The purpose of the POPI Act is to ensure that all South African institutions conduct themselves in a responsible manner when collecting, processing, storing and sharing another entity’s personal information by holding them accountable should they abuse or compromise your personal information in any way.
Section 12c of the General Code states that a provider, excluding a representative, must, without limiting the generality of section 11, structure the internal control procedures concerned so as to provide reasonable assurance that all applicable laws are complied with. Therefore non-compliance with POPI will result in the FSP’s failure to comply with the provisions of the FAIS Act.
The article concludes:
FSPs who do not comply with the requirements of the General Code will be in contravention of the FAIS Act and regulatory action will ensue.
Furthermore non-compliance with the POPI Act could expose the Responsible Party to a penalty of a fine and / or imprisonment of up to 12 months. In certain cases the penalty for non-compliance could be a fine and / or imprisonment of up 10 years.
A bright-eyed and bushy-tailed Moonstone reader commented on this as follows:
I’m a little confused by an aspect of the FAIS Newsletter about the bulk transfers.
It refers to POPI as if it is in force and enforceable. As I understand it, the Act is promulgated, but not in force.
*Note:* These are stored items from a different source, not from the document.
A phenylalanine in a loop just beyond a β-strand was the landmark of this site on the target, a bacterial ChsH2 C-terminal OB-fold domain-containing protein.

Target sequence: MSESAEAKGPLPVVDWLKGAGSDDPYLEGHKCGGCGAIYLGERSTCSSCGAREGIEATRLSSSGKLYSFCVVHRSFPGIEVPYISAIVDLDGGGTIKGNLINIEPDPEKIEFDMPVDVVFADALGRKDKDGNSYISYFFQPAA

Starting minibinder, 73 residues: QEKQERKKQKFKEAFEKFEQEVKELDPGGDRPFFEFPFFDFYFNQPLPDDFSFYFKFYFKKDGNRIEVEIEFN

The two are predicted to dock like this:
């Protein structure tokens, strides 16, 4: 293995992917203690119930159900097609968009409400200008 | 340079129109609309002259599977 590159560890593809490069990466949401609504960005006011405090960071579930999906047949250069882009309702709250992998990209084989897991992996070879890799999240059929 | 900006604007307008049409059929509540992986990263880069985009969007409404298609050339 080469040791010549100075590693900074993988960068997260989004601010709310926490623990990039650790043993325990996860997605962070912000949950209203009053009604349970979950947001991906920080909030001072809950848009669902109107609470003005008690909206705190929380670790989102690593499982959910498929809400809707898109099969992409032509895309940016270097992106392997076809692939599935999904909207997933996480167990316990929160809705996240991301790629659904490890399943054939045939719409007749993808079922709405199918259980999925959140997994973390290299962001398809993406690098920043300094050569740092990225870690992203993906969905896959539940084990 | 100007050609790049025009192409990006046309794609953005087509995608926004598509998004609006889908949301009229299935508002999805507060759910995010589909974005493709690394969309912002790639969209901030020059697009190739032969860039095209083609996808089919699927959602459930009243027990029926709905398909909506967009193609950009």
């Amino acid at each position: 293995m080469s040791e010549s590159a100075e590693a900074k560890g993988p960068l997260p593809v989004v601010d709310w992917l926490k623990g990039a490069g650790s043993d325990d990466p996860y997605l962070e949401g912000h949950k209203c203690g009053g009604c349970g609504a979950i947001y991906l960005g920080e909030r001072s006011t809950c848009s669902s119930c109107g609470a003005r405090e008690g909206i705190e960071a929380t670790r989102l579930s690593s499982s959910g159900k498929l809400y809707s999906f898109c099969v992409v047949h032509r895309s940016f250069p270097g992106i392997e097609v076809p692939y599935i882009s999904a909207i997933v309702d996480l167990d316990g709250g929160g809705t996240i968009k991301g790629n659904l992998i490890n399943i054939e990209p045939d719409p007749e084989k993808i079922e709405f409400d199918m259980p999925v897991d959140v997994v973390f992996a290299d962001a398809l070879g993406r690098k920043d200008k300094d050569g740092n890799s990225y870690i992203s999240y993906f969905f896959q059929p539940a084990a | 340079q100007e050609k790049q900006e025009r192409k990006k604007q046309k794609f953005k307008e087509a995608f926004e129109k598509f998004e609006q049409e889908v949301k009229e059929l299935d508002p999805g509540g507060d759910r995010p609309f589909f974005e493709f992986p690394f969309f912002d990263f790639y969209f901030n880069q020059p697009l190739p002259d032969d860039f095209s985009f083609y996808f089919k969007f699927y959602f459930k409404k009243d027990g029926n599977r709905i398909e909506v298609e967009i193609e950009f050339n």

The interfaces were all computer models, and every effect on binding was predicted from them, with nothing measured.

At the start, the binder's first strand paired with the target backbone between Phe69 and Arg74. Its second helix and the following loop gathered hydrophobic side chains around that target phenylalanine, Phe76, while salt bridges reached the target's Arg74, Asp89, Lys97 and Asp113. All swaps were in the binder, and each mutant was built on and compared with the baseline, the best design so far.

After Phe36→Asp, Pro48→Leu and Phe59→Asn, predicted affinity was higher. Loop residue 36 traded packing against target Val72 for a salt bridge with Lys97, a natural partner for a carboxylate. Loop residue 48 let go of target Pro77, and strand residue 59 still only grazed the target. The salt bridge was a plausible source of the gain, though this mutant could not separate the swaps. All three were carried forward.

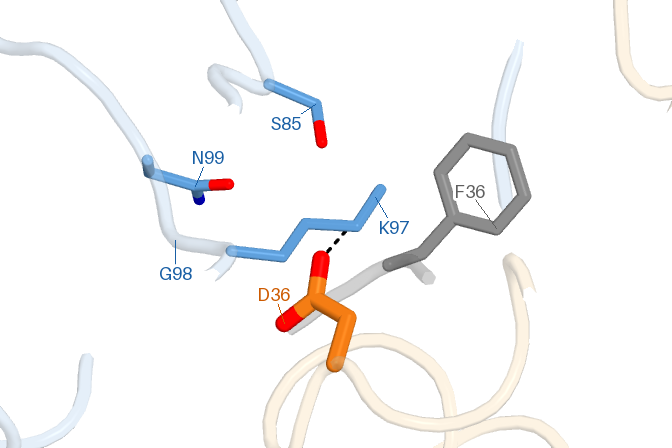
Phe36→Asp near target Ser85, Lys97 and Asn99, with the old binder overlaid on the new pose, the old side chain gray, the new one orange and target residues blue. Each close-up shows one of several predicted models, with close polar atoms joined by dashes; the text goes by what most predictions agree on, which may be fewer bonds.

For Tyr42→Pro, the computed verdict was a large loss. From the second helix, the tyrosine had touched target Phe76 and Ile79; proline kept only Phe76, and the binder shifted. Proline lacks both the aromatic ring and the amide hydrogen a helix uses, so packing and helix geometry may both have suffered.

While it may be good business practice to be fastidiously protecting client’s information, the requirements as set out in the Act are not yet a legal requirement.
Assuming that insurer/underwriting manager and policy does not change, the implications for Brokers who wish to merge their businesses with other Brokers or to sell their books to other Brokers are extremely onerous.
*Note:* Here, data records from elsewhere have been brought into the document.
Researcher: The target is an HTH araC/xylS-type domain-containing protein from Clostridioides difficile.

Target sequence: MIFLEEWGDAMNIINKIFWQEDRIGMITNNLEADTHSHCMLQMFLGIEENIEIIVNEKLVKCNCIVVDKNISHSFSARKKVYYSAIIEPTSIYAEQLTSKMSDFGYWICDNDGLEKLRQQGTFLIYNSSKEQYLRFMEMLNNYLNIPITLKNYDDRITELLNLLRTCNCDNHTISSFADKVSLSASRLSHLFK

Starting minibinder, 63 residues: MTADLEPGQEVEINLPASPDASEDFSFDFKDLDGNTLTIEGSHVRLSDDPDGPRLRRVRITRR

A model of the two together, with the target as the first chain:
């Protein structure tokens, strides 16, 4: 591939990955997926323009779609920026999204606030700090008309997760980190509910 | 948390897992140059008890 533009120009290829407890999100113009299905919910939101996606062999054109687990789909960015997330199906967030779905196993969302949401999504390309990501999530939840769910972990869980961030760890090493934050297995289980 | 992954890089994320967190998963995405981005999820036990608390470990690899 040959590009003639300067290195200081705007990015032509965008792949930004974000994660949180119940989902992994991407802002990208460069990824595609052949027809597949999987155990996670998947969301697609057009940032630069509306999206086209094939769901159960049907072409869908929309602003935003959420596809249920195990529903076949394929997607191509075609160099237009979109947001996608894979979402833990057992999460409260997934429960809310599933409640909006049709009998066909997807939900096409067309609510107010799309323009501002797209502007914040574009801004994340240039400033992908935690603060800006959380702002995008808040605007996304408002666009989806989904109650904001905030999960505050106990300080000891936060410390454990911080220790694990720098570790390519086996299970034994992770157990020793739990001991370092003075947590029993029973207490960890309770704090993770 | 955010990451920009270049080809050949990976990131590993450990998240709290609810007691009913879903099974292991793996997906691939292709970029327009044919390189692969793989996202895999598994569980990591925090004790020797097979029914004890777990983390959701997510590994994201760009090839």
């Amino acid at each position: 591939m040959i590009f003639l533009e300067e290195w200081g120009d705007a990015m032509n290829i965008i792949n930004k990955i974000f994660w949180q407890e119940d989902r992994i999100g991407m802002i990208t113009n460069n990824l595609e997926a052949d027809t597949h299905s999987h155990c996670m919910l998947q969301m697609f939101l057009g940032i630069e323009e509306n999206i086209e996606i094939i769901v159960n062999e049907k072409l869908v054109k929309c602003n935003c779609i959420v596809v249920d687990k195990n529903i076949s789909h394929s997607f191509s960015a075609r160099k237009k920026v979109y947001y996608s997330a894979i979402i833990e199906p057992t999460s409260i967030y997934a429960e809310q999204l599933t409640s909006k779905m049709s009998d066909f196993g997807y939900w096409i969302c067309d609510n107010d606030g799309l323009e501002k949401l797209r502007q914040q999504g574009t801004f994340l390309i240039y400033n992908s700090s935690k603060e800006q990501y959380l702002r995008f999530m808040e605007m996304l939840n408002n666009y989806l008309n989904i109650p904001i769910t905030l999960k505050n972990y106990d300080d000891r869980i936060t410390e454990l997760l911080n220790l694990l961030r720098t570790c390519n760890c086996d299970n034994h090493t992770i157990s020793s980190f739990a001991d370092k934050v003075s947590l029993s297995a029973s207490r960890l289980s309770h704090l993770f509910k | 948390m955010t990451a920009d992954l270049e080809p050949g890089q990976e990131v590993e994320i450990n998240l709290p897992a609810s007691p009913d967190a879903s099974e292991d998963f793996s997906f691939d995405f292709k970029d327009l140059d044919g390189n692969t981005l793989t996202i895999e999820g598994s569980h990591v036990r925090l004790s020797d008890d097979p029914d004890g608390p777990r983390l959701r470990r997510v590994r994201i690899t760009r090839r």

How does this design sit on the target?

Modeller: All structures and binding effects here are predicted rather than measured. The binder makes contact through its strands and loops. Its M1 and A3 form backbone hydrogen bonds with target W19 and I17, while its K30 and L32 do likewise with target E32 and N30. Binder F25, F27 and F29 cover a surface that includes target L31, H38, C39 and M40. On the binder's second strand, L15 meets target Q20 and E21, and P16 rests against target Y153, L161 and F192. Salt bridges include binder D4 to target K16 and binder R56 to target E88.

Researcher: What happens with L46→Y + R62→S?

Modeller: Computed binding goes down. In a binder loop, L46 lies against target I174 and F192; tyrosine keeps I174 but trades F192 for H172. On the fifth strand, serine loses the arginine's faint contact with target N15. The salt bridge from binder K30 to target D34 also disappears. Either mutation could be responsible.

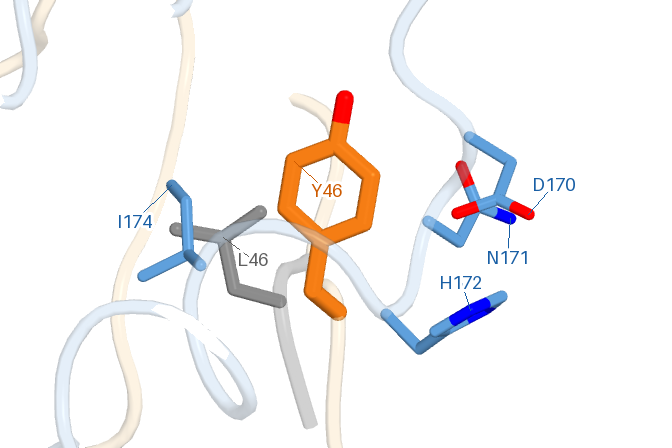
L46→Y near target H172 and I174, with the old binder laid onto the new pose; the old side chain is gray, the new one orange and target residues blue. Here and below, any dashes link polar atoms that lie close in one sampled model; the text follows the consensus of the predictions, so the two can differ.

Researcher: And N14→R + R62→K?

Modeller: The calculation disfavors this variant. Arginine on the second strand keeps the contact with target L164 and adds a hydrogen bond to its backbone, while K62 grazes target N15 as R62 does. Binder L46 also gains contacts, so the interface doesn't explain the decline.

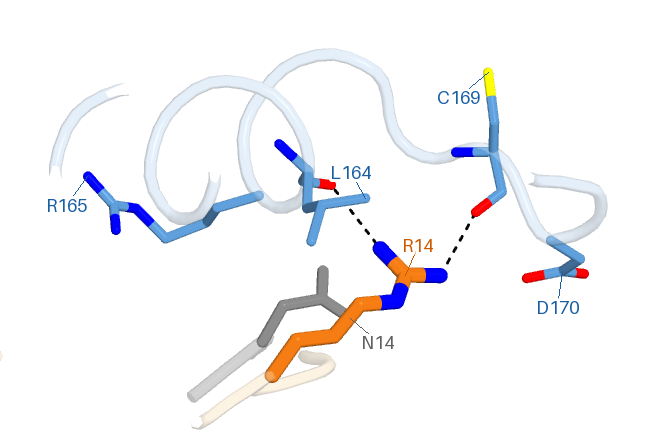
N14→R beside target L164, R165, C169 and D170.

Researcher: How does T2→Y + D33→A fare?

We referred the matter to the FSB who responded as follows:
The reference to POPI in the article is not properly captured as it gives the impression that the Act is already in operation. The sanctions will only apply after the effective date of the POPI Act. We will rectify the article.
I have noted the concerns of the reader with regards to the onerous implications for brokers when merging or selling their books but it is a requirement that clients must be informed and give consent to the move to another broker.
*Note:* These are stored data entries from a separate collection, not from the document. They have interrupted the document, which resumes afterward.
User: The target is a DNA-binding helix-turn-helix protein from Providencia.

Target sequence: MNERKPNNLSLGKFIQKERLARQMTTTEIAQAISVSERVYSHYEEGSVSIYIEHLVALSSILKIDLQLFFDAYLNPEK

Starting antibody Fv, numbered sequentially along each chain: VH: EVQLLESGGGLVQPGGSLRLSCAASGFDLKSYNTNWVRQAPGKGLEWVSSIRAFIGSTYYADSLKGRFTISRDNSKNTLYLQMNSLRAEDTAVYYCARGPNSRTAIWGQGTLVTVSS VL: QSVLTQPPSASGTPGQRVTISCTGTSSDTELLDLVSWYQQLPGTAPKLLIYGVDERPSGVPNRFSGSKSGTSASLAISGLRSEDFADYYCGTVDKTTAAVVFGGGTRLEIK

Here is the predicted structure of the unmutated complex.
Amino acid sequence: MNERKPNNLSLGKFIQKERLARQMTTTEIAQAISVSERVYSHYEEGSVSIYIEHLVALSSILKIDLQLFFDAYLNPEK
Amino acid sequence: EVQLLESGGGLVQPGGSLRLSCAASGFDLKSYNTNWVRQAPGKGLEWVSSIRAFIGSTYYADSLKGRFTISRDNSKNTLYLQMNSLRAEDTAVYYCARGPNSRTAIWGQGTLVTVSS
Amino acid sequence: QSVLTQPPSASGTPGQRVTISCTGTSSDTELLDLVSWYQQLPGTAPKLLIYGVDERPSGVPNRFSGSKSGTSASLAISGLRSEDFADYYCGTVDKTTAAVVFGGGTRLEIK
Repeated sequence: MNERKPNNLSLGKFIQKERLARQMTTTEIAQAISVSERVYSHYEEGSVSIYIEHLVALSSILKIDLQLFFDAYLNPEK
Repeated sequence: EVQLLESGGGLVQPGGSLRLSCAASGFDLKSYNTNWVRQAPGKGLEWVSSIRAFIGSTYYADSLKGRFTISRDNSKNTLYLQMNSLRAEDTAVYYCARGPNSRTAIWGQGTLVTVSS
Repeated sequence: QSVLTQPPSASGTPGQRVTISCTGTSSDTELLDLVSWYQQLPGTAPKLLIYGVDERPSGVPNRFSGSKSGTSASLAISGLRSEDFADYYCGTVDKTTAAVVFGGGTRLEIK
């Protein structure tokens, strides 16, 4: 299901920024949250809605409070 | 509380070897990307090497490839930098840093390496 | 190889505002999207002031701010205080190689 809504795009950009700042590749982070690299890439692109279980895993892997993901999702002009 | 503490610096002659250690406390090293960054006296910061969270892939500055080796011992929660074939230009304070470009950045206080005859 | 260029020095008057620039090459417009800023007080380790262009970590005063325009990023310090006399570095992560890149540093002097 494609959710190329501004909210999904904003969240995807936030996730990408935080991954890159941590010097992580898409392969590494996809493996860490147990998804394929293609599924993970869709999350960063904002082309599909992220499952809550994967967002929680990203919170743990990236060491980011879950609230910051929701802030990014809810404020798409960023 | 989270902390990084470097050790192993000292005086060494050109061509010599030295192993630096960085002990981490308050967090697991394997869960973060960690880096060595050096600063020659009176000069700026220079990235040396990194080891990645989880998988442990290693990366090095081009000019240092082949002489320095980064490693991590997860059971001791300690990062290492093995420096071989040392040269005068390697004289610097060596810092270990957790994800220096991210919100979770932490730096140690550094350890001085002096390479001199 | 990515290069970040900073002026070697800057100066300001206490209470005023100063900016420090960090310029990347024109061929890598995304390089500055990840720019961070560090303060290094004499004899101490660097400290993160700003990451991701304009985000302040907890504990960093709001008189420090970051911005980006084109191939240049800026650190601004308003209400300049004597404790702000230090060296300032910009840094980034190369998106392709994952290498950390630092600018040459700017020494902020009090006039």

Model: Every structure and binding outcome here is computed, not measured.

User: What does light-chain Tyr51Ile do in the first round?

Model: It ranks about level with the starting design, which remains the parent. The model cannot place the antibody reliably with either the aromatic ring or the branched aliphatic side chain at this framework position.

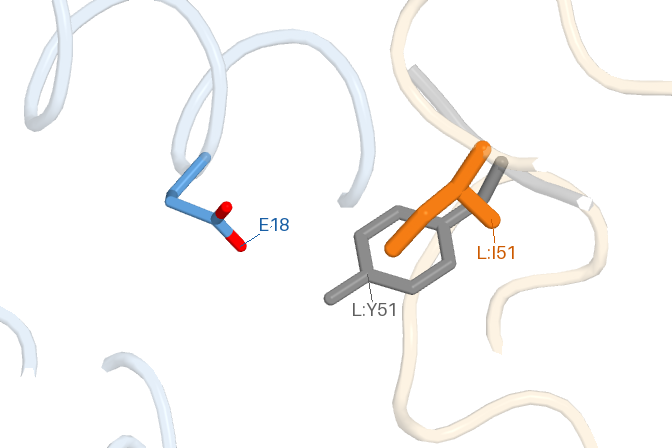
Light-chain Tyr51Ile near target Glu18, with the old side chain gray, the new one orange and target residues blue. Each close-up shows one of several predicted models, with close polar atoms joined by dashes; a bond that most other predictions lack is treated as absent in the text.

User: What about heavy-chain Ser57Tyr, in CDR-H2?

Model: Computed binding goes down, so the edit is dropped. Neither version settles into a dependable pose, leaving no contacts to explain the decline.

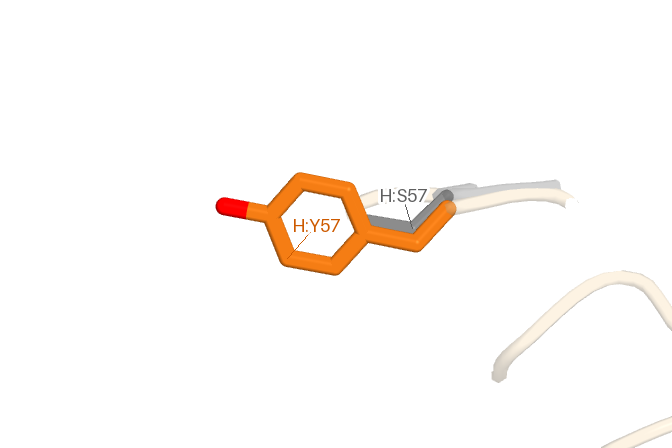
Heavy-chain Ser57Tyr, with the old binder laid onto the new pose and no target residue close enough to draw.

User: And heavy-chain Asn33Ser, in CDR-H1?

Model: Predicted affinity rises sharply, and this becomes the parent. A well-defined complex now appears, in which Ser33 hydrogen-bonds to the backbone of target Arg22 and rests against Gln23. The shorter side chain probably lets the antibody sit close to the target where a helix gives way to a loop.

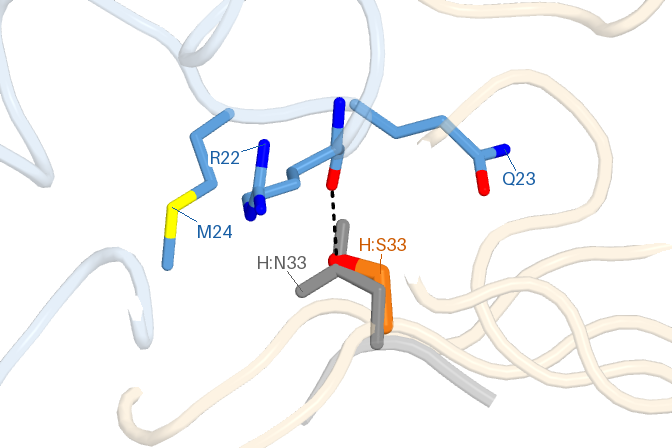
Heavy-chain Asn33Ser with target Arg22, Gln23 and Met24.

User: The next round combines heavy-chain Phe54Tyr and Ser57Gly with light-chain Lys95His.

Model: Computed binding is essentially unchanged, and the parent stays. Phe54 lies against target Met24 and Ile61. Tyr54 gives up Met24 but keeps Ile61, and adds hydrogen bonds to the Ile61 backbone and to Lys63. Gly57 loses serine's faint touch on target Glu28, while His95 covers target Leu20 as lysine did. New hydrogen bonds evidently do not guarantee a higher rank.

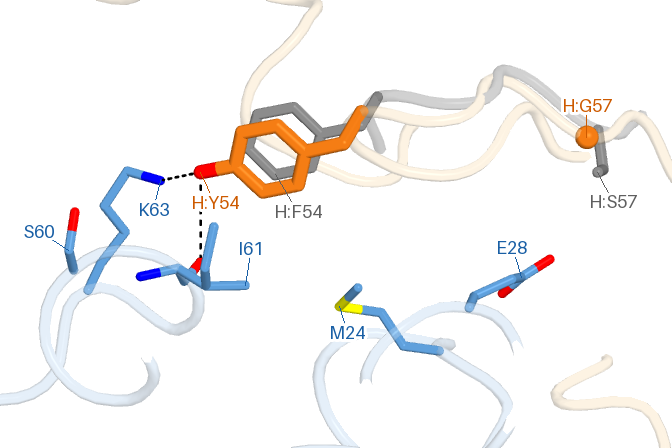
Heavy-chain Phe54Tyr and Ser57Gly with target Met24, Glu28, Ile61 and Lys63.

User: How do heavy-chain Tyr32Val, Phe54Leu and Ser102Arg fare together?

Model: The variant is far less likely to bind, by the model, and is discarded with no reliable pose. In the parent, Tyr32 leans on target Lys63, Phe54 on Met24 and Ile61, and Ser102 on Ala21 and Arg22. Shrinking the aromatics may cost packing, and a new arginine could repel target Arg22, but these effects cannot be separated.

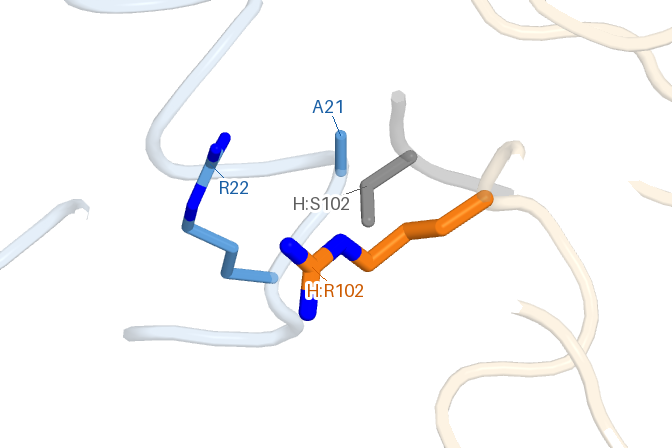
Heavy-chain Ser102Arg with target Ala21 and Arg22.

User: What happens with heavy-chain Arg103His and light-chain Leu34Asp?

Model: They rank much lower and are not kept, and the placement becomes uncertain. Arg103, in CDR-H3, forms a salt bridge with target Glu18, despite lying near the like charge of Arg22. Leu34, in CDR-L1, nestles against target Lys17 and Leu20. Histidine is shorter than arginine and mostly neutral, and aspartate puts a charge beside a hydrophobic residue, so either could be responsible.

This issue will play an extremely important role under Twin Peaks as part of the Market Conduct Regulator’s intention of acting in a pro-active and pre-emptive manner to avoid risk exposure for clients. We advise readers to familiarise themselves with the contents of POPI and start gearing their businesses in this direction in anticipation of the appointment by the Regulator.
Keeping clients informed
The FSB recently conducted investigations into allegations of the moving of books of policies between brokers and/or between insurers without the consent and/or knowledge of policyholders. According to the findings, in most cases the policyholders were merely notified of the movement of their policies without being provided with the option of whether to move or not. In many instances, no consent was obtained from the policyholders prior to the transfers. In other cases, policyholders did not receive any notifications nor did they provide consent to transfer their policies.
Onerous as it is, the law is the law, and has to be obeyed.